Description of the task: Hunt through the entries for the word "surface" and copy each line in which it appears.

Items from a dataset
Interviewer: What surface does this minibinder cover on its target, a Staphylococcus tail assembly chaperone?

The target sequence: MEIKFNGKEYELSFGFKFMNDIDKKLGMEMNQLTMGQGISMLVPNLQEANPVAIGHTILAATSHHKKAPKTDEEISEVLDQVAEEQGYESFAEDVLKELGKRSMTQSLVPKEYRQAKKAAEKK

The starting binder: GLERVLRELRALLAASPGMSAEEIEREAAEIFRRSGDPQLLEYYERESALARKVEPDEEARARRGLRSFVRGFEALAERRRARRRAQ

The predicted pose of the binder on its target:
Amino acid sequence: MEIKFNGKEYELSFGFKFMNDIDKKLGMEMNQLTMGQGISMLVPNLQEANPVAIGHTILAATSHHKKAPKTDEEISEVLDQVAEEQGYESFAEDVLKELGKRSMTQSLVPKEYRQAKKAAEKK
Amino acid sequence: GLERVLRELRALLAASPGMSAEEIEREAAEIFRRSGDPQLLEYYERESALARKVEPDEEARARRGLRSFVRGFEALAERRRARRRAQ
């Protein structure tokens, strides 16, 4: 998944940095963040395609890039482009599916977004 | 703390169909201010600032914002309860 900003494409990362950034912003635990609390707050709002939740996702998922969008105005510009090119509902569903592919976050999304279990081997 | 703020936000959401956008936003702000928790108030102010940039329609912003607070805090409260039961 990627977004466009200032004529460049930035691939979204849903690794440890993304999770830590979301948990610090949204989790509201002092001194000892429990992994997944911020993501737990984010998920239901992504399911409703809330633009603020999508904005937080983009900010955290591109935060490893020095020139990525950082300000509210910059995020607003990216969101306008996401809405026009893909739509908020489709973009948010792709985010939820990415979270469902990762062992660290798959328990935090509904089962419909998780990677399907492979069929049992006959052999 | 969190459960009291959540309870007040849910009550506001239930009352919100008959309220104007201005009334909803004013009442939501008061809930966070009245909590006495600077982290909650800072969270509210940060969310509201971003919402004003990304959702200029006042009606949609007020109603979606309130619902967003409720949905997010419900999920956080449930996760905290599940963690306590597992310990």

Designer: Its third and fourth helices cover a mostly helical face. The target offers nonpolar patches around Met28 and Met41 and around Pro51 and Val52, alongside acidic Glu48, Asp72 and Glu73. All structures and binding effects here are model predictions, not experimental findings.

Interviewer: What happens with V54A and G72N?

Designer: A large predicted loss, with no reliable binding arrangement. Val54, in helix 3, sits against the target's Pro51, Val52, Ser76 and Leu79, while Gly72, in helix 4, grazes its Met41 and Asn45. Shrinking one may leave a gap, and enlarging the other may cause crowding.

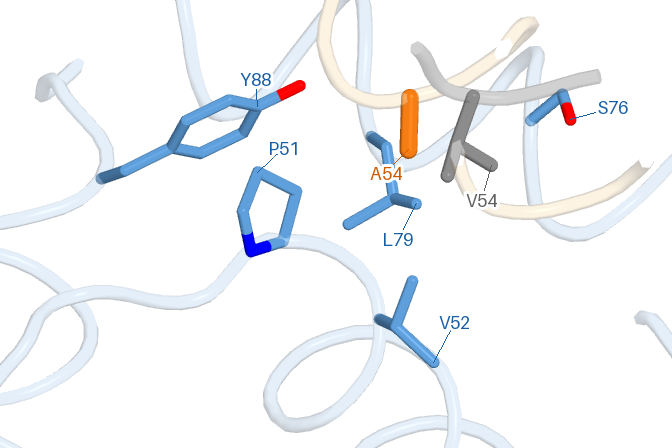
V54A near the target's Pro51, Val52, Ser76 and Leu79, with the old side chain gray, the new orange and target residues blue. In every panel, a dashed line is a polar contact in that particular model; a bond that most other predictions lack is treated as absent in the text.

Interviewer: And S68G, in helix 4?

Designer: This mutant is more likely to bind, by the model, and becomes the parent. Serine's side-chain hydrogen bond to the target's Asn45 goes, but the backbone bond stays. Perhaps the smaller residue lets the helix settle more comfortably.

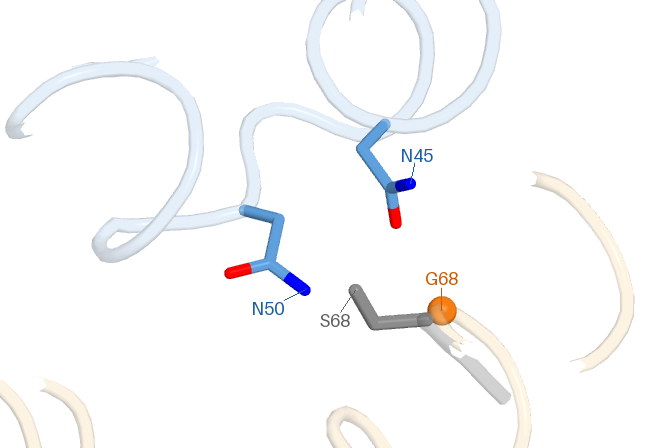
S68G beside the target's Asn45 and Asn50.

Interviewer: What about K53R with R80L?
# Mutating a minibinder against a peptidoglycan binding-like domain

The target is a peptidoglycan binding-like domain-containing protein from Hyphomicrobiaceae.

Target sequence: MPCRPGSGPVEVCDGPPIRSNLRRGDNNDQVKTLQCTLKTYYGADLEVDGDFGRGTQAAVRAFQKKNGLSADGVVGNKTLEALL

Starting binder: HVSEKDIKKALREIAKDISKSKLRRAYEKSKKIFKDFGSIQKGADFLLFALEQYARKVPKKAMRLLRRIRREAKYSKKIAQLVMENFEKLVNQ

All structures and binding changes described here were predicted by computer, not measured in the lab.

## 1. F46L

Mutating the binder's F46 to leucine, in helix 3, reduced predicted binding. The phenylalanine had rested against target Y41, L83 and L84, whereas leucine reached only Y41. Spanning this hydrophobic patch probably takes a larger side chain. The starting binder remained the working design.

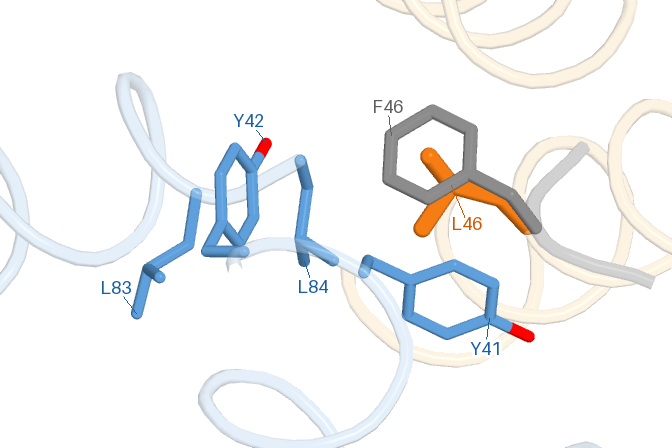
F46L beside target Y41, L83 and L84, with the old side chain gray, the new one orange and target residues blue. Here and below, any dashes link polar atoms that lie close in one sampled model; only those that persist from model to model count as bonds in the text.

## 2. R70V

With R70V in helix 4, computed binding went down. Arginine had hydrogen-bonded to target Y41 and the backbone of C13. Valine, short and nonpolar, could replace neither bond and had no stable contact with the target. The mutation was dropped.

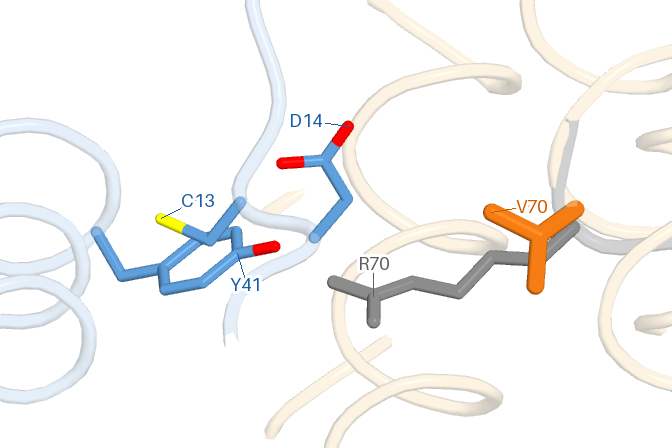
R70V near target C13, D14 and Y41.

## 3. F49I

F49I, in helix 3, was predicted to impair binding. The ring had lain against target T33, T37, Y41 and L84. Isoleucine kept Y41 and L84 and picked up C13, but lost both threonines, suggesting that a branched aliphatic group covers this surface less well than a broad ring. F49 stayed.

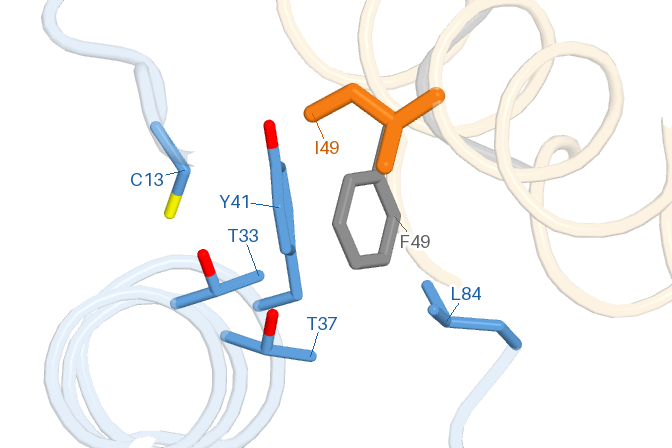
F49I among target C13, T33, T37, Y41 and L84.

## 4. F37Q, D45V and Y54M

Solution:
Interviewer: What surface does this minibinder cover on its target, a Staphylococcus tail assembly chaperone?
F49I, in helix 3, was predicted to impair binding. The ring had lain against target T33, T37, Y41 and L84. Isoleucine kept Y41 and L84 and picked up C13, but lost both threonines, suggesting that a branched aliphatic group covers this surface less well than a broad ring. F49 stayed.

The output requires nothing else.